>>>>

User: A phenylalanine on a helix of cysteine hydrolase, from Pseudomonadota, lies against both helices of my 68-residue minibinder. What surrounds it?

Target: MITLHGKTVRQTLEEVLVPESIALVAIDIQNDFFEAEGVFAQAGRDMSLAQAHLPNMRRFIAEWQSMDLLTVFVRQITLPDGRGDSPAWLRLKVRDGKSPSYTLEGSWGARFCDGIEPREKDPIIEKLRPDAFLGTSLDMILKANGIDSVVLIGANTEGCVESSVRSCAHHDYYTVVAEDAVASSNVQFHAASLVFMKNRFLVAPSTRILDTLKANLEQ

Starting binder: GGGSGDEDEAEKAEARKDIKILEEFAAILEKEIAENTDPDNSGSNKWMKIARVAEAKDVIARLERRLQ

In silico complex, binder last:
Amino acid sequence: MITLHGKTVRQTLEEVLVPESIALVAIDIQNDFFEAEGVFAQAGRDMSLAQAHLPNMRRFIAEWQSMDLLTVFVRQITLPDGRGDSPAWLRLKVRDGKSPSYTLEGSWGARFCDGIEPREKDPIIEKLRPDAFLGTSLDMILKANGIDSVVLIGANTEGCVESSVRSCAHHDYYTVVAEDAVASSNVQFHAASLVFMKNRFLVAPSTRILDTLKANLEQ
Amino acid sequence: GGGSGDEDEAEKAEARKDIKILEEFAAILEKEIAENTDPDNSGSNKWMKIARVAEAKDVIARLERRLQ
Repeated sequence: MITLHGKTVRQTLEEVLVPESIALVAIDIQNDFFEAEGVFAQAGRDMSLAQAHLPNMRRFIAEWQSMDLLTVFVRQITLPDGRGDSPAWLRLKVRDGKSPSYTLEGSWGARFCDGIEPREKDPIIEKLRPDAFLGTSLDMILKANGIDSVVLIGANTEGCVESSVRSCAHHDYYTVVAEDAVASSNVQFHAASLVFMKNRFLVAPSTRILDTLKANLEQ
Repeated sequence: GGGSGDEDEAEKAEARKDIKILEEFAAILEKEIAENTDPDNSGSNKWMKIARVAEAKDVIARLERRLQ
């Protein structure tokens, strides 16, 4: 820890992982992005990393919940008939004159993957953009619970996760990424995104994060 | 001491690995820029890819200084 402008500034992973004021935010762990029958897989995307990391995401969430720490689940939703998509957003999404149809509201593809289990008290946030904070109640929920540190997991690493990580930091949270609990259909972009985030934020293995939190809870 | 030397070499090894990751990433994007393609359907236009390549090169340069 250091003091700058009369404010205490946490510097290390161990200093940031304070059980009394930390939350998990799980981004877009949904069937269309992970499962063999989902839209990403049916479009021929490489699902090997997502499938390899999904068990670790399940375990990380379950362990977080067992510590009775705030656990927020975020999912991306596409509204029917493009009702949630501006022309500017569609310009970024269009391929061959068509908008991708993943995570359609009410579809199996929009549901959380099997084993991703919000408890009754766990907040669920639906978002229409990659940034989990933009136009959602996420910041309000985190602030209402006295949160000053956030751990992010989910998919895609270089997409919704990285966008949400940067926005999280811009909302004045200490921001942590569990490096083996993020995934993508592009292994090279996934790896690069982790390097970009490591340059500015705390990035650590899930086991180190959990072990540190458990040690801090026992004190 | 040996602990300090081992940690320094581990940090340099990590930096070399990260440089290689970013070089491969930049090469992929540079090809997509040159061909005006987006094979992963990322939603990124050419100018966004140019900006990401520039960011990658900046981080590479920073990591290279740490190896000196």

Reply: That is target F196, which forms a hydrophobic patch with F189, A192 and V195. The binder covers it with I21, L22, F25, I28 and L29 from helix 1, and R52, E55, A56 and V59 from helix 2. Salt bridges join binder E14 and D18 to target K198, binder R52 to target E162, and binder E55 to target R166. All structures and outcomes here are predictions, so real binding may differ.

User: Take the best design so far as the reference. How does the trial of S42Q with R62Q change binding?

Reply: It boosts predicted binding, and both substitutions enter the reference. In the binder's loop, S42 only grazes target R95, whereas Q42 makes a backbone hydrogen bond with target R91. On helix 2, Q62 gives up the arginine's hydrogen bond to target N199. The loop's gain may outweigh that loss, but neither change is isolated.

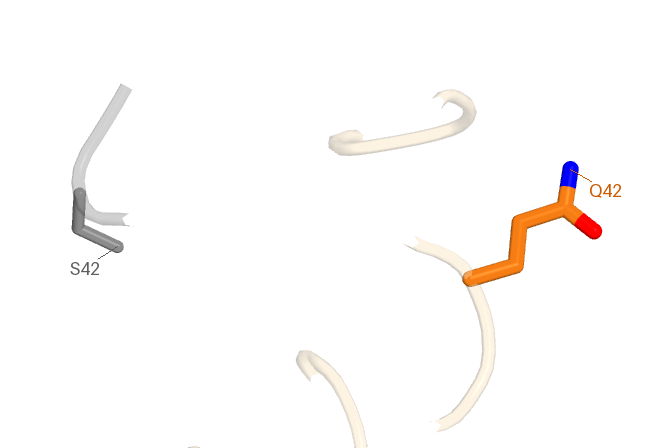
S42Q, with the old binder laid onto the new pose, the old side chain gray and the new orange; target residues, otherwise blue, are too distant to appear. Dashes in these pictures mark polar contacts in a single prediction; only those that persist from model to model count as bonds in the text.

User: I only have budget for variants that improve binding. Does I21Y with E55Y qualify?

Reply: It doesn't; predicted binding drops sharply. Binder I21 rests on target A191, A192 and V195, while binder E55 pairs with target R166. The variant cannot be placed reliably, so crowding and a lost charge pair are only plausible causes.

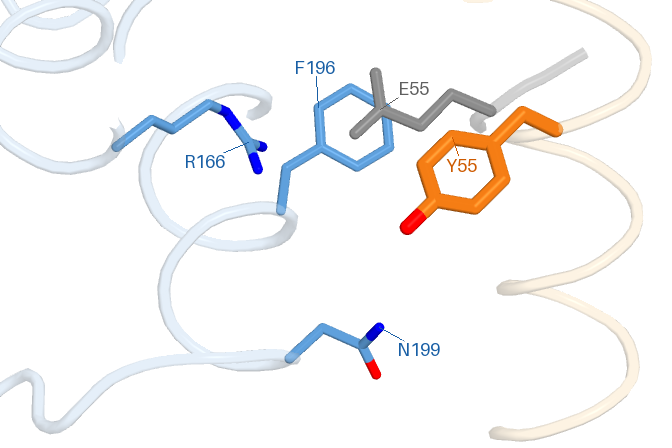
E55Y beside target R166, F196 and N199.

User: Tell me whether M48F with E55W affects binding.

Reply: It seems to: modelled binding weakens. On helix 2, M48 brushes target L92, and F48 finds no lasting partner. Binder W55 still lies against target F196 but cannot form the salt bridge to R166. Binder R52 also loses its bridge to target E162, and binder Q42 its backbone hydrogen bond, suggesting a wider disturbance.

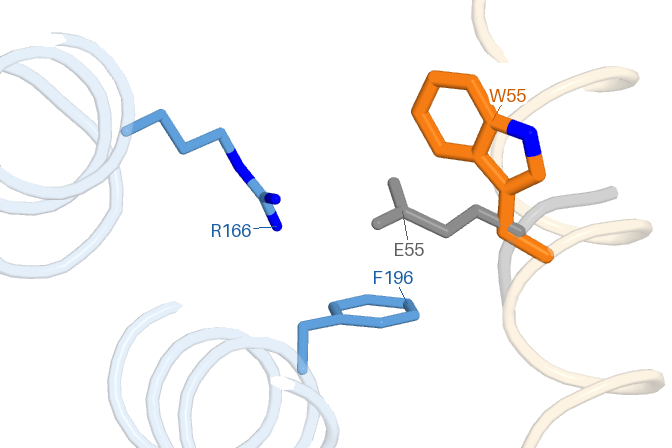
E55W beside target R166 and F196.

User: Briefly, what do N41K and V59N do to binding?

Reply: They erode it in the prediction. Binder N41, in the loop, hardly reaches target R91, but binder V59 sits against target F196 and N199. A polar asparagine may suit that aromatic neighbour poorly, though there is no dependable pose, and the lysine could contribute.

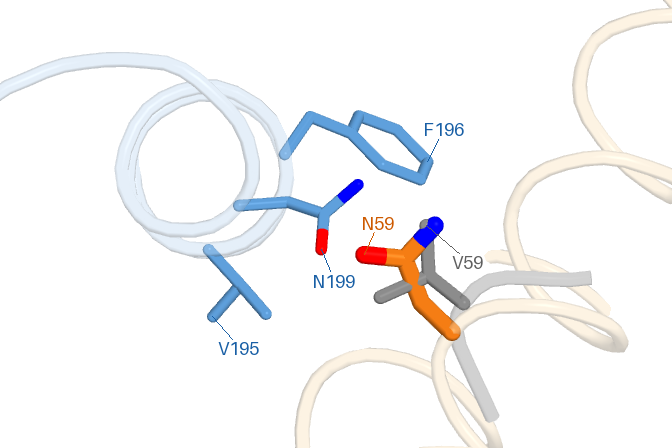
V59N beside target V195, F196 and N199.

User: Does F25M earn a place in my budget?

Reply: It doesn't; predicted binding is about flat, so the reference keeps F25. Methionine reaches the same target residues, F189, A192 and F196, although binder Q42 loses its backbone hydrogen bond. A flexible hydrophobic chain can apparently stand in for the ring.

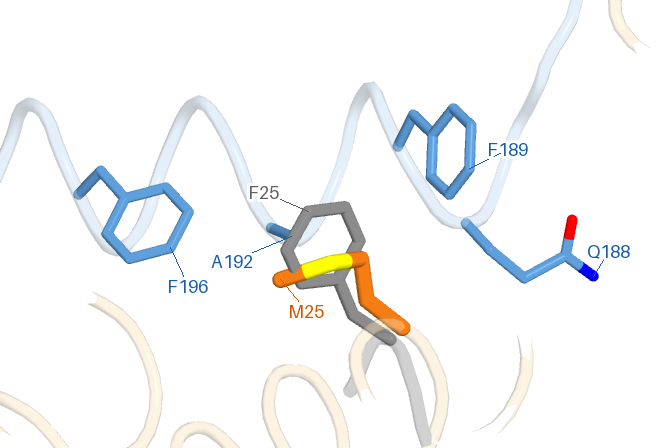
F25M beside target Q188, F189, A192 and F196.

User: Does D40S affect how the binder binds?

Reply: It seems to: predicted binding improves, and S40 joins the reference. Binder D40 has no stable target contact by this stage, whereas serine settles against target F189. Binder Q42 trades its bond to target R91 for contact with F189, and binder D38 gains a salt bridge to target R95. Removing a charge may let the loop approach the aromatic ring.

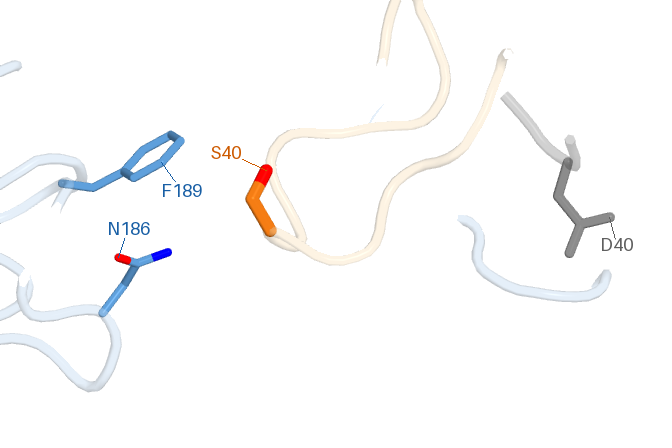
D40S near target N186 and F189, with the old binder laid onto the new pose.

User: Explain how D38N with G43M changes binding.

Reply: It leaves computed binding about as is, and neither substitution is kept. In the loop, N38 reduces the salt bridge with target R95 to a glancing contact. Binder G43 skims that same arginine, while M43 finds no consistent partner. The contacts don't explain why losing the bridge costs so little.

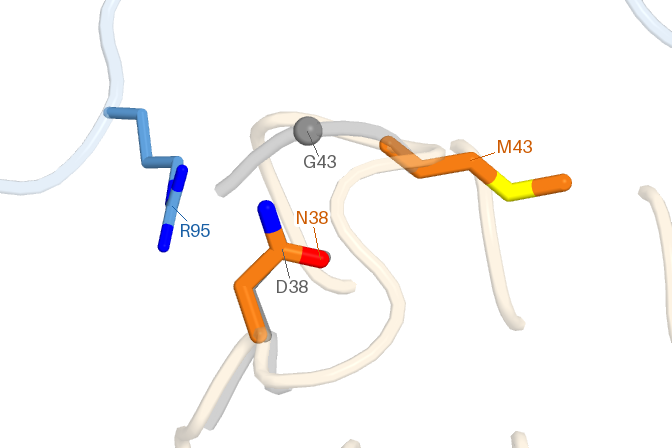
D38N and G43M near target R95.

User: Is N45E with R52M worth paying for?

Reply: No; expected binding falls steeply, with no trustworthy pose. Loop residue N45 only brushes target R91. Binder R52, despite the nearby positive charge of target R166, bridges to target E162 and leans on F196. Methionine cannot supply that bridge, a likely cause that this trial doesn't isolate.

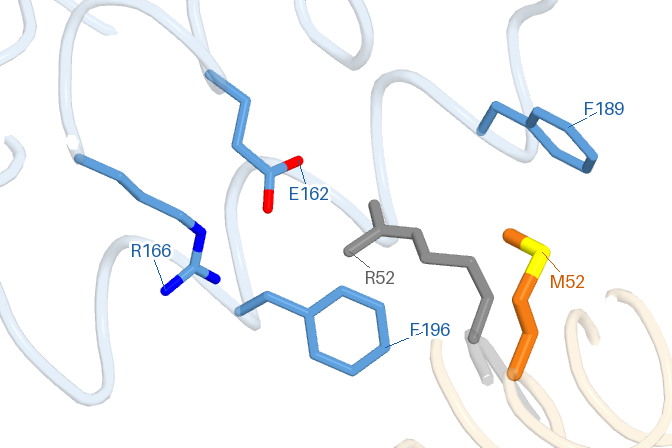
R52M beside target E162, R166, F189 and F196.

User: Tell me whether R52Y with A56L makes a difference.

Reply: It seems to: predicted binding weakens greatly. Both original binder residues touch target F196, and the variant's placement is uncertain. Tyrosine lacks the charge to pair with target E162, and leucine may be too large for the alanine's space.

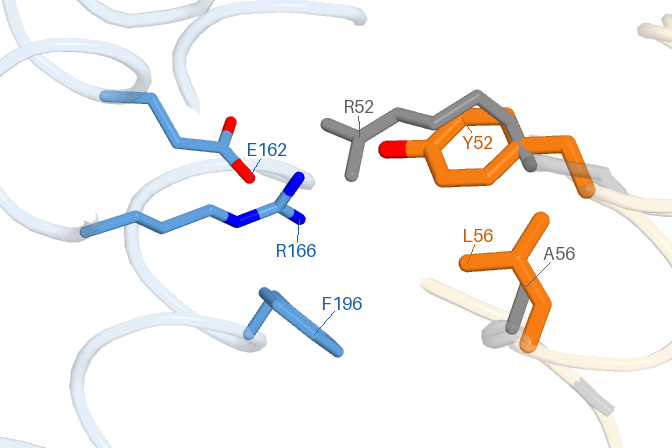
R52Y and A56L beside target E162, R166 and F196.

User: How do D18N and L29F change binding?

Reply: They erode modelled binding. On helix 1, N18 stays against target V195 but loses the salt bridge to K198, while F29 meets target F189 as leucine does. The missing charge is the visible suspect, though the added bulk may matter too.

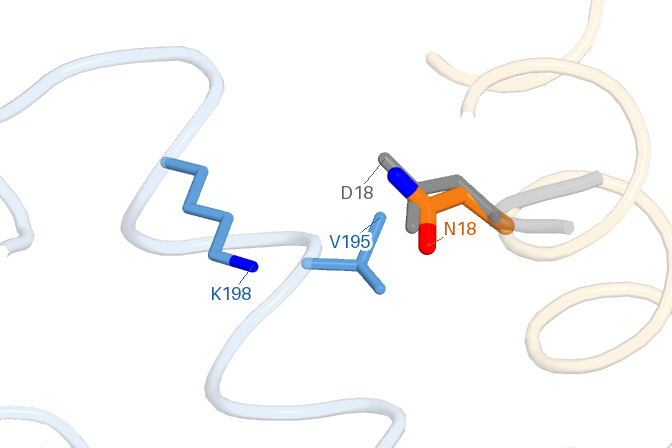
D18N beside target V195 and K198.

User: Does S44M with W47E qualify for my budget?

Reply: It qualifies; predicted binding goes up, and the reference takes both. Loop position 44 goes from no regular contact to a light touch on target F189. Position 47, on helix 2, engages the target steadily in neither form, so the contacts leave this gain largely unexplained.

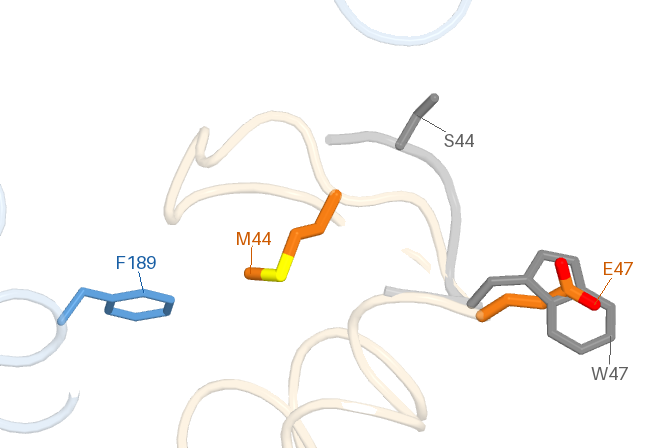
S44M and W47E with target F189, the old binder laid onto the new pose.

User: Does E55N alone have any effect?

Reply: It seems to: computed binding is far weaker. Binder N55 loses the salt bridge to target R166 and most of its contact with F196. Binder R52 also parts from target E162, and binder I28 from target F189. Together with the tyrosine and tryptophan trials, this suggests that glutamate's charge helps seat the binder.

<<<<
>>>>

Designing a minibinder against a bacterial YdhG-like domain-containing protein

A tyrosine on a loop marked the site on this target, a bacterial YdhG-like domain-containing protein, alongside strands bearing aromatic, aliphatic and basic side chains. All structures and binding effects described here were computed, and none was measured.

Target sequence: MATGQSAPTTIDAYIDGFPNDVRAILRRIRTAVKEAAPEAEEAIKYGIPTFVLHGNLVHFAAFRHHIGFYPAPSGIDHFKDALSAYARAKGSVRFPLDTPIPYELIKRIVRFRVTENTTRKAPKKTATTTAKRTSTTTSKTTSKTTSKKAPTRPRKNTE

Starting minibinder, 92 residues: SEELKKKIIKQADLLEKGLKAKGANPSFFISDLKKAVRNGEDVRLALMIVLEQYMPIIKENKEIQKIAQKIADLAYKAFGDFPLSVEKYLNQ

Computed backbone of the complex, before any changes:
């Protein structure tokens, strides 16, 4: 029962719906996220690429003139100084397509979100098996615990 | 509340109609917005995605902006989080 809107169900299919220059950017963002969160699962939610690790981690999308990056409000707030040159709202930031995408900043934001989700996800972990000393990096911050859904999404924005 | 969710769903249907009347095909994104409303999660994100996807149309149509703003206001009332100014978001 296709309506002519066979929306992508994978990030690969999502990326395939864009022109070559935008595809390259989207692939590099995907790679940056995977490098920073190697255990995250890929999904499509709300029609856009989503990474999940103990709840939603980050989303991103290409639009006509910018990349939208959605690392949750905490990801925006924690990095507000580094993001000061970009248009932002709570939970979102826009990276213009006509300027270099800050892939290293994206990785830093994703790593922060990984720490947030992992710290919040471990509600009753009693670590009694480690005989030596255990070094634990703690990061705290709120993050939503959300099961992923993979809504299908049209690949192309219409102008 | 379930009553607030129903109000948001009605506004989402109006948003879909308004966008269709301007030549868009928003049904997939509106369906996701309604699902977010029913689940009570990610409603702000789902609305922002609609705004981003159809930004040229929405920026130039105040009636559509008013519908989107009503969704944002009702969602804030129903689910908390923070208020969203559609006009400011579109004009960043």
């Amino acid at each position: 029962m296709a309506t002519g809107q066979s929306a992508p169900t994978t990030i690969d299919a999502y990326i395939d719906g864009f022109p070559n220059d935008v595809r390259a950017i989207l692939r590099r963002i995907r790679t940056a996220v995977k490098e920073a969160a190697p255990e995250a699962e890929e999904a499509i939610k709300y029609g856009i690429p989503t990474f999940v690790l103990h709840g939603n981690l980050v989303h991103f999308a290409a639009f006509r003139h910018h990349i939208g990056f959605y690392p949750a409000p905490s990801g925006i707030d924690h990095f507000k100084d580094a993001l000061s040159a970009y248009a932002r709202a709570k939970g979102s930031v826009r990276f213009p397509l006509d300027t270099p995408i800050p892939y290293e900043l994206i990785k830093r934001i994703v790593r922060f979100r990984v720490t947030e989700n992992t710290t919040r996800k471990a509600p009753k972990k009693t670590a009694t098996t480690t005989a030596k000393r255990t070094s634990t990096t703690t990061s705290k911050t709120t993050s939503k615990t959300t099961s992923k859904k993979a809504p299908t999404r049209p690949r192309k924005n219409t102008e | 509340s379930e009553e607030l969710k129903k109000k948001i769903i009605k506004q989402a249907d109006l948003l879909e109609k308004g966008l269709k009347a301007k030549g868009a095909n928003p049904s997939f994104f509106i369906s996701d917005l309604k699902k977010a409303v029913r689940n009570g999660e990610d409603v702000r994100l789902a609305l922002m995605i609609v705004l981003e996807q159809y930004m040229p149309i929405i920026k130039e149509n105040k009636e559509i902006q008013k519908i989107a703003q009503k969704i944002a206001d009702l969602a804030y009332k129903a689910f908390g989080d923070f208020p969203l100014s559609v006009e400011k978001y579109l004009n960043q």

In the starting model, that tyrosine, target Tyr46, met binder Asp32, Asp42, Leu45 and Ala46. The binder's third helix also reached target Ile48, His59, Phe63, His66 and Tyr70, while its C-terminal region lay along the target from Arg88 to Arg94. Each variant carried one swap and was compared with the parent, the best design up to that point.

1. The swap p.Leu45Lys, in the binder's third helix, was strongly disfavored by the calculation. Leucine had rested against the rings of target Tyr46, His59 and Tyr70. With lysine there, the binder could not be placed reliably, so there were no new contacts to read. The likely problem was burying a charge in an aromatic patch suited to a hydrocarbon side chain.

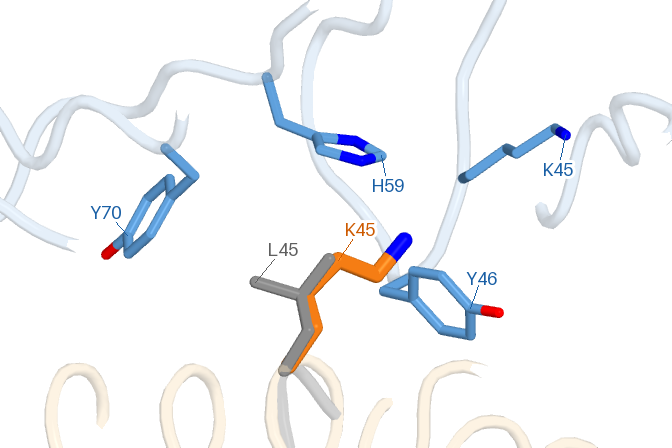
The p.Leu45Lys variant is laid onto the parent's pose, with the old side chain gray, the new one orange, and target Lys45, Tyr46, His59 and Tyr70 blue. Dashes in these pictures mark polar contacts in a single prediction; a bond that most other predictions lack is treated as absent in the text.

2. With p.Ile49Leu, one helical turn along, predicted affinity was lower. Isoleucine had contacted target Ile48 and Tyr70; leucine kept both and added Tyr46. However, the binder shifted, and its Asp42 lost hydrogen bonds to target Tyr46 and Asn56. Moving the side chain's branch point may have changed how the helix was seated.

<<<<

Problem requirements =
Within the material above, extract exactly the lines that start at the line containing "A tyrosine on" and stop after the line containing "Computed backbone of", and only those.

Response to this exercise =
A tyrosine on a loop marked the site on this target, a bacterial YdhG-like domain-containing protein, alongside strands bearing aromatic, aliphatic and basic side chains. All structures and binding effects described here were computed, and none was measured.

Target sequence: MATGQSAPTTIDAYIDGFPNDVRAILRRIRTAVKEAAPEAEEAIKYGIPTFVLHGNLVHFAAFRHHIGFYPAPSGIDHFKDALSAYARAKGSVRFPLDTPIPYELIKRIVRFRVTENTTRKAPKKTATTTAKRTSTTTSKTTSKTTSKKAPTRPRKNTE

Starting minibinder, 92 residues: SEELKKKIIKQADLLEKGLKAKGANPSFFISDLKKAVRNGEDVRLALMIVLEQYMPIIKENKEIQKIAQKIADLAYKAFGDFPLSVEKYLNQ

Computed backbone of the complex, before any changes:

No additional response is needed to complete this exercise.